Neurophysiological findings link our ability to recognize ornament with our evolutionary development. Complete visual information is processed hierarchically int he brain, moving through different regions in succession. Two features point to increasing complexity. First, as one progresses forward into the brain’s major processing pathway, there is a progression of the complexity and the critical visual detail needed to activate certain individual neurons (Zigmond, 1999). That is, as one progresses into the more advanced regions of the brain, more complex patterns are required as visual input before certain neurons will respond. Second, the relative numbers of neurons that are selectively driven by a complex pattern increases.

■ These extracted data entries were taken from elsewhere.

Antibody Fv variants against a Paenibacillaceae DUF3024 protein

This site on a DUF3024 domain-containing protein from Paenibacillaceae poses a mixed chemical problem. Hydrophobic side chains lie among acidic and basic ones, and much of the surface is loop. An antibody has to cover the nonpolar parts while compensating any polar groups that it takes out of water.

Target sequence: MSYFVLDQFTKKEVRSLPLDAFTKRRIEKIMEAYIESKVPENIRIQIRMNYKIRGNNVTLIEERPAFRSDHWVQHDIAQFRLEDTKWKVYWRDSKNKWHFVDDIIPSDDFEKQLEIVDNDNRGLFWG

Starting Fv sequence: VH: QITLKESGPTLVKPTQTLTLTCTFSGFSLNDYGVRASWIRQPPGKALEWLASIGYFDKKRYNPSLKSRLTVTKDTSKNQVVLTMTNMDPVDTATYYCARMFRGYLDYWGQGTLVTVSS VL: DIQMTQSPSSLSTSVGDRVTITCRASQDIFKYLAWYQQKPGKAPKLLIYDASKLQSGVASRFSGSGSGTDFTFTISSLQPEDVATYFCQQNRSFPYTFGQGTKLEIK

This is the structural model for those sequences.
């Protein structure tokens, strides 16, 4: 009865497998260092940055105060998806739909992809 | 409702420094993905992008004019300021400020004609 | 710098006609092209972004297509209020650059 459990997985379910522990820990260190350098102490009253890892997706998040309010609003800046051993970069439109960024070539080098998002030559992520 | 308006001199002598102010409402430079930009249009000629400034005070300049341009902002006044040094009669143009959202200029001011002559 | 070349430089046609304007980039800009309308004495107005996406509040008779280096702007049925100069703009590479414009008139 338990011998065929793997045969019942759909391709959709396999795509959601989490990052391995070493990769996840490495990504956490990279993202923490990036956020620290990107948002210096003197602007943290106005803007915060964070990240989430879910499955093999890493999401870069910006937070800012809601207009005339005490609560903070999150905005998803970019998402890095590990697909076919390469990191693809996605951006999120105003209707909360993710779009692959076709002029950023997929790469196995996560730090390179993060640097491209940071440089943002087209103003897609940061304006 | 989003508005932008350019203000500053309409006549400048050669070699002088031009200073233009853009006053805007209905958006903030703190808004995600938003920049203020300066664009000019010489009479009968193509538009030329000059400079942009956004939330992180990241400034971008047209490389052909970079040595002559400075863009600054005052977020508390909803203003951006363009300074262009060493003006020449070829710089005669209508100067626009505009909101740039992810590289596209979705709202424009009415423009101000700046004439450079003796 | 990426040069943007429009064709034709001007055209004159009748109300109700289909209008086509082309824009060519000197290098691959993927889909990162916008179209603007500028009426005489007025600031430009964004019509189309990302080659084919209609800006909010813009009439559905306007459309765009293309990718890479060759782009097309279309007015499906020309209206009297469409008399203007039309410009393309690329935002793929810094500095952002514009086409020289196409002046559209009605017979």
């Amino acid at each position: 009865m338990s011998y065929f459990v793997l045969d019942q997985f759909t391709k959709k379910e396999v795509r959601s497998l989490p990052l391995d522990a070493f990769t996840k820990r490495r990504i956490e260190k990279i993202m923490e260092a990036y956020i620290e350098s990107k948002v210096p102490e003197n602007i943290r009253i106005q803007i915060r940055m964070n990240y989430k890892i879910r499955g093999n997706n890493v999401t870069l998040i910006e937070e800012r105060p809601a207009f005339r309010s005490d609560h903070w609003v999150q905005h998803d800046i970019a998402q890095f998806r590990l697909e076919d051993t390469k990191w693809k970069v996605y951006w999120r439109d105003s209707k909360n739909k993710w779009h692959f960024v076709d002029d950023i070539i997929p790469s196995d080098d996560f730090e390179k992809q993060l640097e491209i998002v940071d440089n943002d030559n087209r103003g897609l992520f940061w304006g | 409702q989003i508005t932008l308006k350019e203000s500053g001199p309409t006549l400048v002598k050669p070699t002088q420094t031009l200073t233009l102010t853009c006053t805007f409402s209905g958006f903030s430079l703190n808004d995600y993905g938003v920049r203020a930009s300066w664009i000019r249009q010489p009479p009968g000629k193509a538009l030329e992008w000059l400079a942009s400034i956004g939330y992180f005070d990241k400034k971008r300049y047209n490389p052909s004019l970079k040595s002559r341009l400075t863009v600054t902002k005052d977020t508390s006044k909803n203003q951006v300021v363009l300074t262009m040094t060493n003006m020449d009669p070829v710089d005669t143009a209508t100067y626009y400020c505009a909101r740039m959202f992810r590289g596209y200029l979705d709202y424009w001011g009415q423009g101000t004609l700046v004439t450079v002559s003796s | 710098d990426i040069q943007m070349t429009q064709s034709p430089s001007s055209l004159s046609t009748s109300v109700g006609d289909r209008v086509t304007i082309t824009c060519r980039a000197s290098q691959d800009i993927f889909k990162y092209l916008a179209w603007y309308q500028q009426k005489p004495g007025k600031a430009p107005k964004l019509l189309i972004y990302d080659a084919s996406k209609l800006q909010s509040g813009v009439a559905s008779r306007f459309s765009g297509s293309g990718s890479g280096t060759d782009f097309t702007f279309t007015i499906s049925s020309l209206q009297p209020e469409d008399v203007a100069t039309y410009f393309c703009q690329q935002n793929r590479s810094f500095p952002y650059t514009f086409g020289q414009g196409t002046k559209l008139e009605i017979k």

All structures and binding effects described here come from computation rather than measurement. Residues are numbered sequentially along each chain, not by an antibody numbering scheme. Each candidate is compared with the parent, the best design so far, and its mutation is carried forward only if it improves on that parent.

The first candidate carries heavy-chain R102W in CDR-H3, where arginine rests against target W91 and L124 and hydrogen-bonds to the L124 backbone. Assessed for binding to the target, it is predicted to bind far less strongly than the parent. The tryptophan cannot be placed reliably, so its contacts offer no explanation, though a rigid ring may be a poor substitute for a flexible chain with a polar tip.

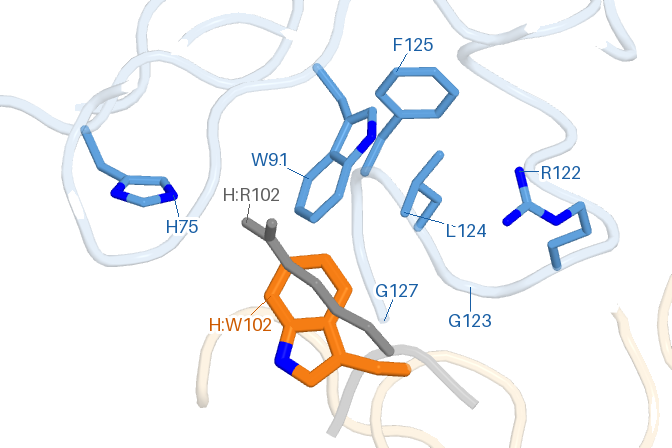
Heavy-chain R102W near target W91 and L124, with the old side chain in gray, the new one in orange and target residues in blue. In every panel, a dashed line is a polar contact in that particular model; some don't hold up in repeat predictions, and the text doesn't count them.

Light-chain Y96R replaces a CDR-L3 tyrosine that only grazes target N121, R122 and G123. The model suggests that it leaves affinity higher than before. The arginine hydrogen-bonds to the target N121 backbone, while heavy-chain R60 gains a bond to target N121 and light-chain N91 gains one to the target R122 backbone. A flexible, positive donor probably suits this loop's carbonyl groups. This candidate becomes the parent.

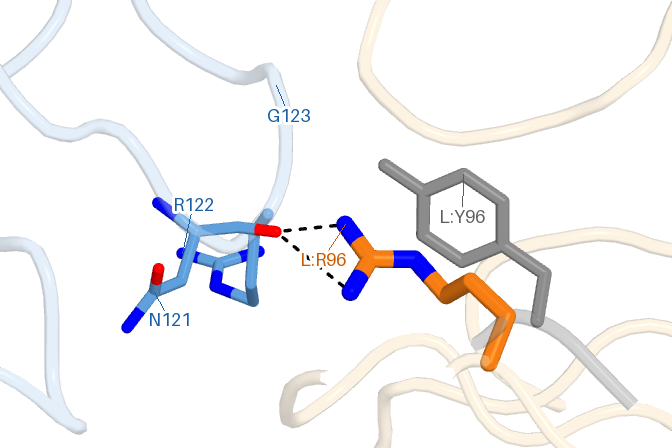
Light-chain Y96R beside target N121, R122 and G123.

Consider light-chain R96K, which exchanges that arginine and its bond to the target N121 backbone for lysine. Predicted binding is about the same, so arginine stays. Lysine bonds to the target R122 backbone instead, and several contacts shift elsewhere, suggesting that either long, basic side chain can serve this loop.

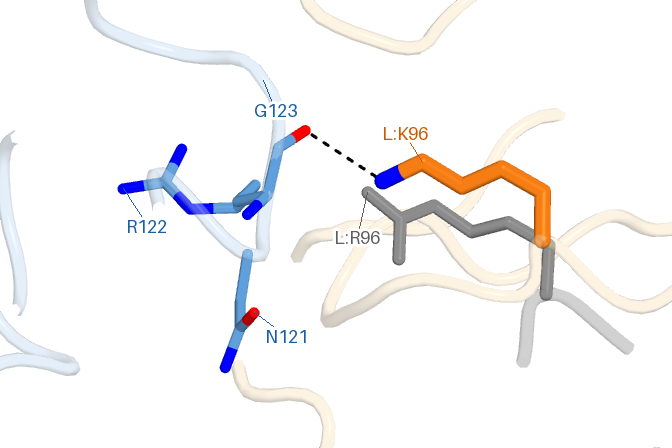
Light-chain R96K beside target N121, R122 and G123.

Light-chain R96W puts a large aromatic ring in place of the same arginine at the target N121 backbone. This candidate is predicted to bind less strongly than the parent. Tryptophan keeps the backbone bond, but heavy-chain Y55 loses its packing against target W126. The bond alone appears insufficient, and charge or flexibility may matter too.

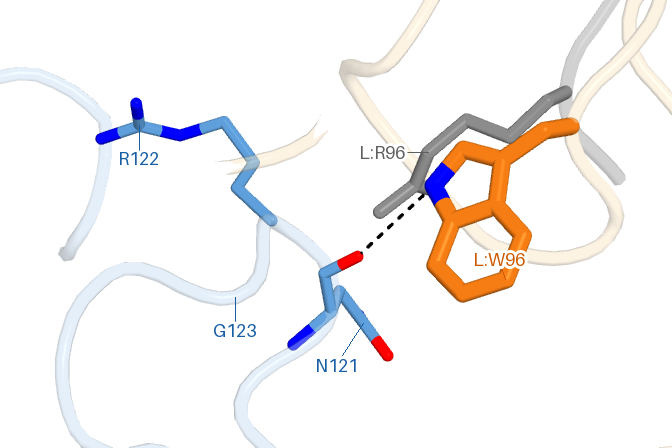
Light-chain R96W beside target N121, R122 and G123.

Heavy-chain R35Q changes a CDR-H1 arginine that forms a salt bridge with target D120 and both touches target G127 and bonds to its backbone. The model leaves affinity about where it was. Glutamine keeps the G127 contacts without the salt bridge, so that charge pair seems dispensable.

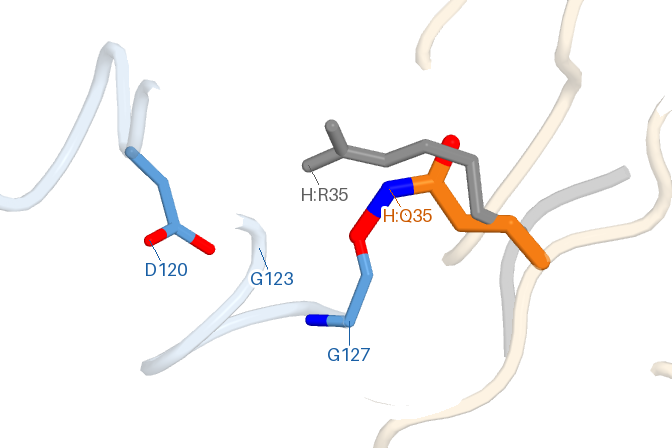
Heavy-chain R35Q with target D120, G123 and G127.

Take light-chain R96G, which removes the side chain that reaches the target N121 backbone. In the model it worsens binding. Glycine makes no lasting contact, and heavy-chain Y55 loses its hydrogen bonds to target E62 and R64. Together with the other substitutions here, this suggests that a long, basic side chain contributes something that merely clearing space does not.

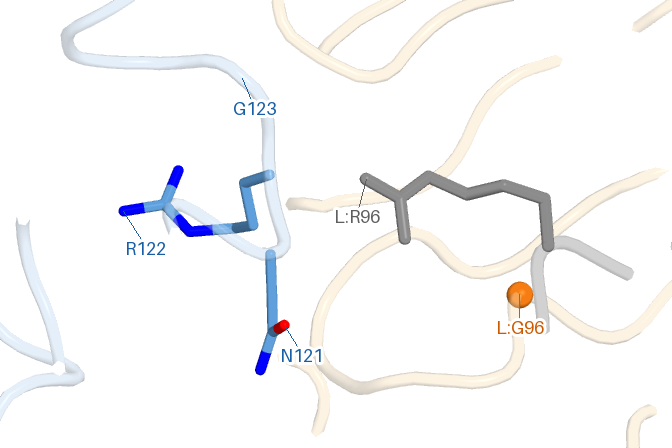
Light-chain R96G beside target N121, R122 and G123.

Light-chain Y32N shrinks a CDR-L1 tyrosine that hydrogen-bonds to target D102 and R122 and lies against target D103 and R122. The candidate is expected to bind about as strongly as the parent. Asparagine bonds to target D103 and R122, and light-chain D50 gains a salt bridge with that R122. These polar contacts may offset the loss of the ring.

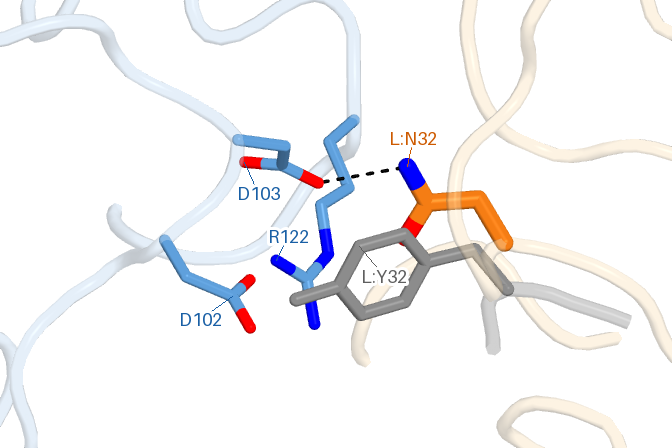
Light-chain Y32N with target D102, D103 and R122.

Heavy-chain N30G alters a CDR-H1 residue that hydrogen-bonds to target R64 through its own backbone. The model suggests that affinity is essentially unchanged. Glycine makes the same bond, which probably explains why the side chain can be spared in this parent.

Minimalist surfaces and edges negate the way human beings have evolved to process information. It is know that when we go against our neurophysiological make-up for whatever reason, then our body reacts with physical and psychological distress. Such effects are measurable, and include raised blood pressure, raised level of adrenaline, raised skin temperature, contraction of the pupils –all symptoms of triggering our defensive mechanisms against a threat. When it recognizes a threat, the eye/brain system initiates physiological actions in order to protect the organism. Stress is an adaptive reaction to disease, injury, or toxins. The same mechanism extends to cope with unpleasant sensory input from the environment (Mehrabian, 1976).

The opposite effect -depression- results from under-stimulation. Studies of sensory deprivation show that we require above a minimum threshold of informational load from our environment in order to function normally (Mehrabian, 1976). I would like to see more experiments to measure human physiological response to different architectural environments. Already, studies by environmental psychologists tend to confirm what is proposed (Klinger & Salingaros, 2000). Depressing work environments are a result of poor architecture. Conversely, people are more productive in environments rich in ordered fractal information such as is provided by trees and plants.

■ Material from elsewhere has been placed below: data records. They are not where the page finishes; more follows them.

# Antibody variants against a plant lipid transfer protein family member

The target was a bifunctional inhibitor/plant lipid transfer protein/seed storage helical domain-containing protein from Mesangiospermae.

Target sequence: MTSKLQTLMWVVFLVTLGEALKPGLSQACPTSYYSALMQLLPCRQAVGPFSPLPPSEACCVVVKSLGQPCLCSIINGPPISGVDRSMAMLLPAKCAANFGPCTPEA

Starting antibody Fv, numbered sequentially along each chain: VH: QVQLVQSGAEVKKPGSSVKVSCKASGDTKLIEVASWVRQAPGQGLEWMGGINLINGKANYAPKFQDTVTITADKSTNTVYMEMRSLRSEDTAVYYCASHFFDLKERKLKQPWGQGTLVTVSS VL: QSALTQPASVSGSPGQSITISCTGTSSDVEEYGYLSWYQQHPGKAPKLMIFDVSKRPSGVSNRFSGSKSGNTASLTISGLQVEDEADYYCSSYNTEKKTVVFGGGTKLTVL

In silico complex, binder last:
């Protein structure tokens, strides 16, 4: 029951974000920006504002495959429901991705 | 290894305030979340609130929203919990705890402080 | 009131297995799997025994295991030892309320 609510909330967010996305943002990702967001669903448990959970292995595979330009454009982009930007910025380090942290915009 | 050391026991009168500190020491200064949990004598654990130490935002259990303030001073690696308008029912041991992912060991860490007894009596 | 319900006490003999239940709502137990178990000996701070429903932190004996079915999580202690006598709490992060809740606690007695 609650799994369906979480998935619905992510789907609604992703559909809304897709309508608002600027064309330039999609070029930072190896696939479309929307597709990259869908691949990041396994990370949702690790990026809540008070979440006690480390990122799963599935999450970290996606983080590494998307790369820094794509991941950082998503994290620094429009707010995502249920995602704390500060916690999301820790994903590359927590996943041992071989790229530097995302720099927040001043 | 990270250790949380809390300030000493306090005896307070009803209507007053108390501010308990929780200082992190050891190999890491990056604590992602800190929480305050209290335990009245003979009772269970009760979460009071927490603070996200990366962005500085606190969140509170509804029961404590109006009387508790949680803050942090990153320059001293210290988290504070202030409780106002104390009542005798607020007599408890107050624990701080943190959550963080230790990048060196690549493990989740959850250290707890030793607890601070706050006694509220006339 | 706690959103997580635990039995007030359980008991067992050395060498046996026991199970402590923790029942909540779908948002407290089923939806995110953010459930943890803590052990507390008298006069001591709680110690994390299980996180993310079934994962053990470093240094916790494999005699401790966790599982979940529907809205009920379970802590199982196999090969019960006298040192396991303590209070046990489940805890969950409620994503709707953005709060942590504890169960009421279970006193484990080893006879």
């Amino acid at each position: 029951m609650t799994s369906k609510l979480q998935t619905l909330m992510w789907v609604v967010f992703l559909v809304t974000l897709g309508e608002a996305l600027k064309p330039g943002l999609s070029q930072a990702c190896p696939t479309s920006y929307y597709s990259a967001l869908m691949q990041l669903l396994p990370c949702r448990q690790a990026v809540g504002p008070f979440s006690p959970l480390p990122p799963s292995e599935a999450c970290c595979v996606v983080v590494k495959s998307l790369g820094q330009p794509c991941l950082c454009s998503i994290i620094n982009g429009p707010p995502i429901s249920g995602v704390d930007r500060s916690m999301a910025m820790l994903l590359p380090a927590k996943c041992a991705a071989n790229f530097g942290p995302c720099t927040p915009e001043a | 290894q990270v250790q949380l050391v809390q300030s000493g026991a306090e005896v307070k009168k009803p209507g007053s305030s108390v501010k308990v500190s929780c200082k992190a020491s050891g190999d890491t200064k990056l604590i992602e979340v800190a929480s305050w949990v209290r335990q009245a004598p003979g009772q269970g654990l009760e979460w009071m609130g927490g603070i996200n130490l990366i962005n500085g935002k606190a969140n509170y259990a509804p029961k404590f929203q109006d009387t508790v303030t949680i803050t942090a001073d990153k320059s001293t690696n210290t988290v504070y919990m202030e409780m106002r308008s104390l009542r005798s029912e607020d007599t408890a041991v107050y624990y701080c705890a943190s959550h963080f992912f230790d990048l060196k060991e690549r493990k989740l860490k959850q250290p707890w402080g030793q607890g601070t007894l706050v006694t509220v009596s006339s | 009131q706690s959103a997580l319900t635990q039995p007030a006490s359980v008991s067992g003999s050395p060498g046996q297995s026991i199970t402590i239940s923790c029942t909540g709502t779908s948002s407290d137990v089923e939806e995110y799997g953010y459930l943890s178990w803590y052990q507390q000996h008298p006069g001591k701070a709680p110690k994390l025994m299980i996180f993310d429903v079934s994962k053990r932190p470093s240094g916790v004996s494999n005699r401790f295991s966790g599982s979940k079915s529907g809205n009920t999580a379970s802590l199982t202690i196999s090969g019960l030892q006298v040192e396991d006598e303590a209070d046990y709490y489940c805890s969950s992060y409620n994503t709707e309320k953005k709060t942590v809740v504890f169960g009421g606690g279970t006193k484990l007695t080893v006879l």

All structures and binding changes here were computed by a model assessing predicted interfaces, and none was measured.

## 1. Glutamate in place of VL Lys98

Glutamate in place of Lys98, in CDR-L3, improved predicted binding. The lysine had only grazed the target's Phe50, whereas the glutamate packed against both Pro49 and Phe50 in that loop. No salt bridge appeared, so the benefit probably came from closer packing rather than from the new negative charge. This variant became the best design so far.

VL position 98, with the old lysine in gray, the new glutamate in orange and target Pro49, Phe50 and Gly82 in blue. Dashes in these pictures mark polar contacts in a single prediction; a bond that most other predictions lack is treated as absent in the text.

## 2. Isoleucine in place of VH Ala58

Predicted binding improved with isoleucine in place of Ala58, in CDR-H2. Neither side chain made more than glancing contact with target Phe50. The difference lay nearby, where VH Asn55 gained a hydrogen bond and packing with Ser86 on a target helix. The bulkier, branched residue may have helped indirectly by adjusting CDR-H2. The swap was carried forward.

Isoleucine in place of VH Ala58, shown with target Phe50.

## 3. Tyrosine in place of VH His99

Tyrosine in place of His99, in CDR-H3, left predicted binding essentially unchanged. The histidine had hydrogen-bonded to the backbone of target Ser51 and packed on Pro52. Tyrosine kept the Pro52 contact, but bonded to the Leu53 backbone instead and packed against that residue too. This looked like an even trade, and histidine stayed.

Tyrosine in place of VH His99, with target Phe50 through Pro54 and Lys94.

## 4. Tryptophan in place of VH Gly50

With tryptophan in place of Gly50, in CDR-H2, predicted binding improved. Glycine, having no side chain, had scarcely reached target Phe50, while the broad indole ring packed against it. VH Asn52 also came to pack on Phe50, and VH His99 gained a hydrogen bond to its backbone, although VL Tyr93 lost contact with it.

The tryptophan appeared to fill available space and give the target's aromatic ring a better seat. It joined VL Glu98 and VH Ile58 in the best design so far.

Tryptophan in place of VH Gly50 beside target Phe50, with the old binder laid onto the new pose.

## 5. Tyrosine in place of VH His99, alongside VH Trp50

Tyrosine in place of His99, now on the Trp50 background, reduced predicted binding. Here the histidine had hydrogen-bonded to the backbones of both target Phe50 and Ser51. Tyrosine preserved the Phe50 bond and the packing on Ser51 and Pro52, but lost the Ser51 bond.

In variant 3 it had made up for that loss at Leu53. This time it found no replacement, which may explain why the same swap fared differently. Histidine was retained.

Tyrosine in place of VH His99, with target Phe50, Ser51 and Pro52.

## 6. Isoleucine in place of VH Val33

Degradation of our ability to see fine detail signals the onset of different pathologies of the eye itself rather than the brain. The first group of problems occur with the lens – either the lens can no longer focus, or it becomes opaque due to a cataract. The second group of problems have to do with the retina; in particular, with the macula, the central region of the retina where cone cells that are responsible for seeing fine detail and color are concentrated. The retina can be damaged by detachment, or the macula can degenerate because of inadequate blood flow. The loss of visual information cuts us off from our environment, and creates anxiety by lowering our ability to respond to it. These pathologies make us experience normal, informationally-rich environments as if they were minimalist environments.

All of this strongly suggests that we become uneasy in architectural settings where we experience a reduction of perceptual or cognitive input. This is unsettling because the circumstances of being unable to define our surroundings makes us feel helpless and lost. Those environments mimic signs of our own pathology. Are we subconsciously reminded of a failure of our visual system when we spend time in a minimalist environment? Such a response is probably so deeply-seated that it can only be overridden via a concerted conscious effort, if at all.

The brain has novelty detectors, which have alerting functions as consciousness. Unfamiliar patterns of constructs (not found in nature or traditional artifacts) trigger an immediate response that is physiologically based. This makes sense given our evolutionary development, which had to learn to protect us from potential dangers. People who are taught (i.e., have had to be trained) to look at novel constructs without alarm have undergone psychological conditioning, which establishes aesthetic preferences that contradict their basic instincts.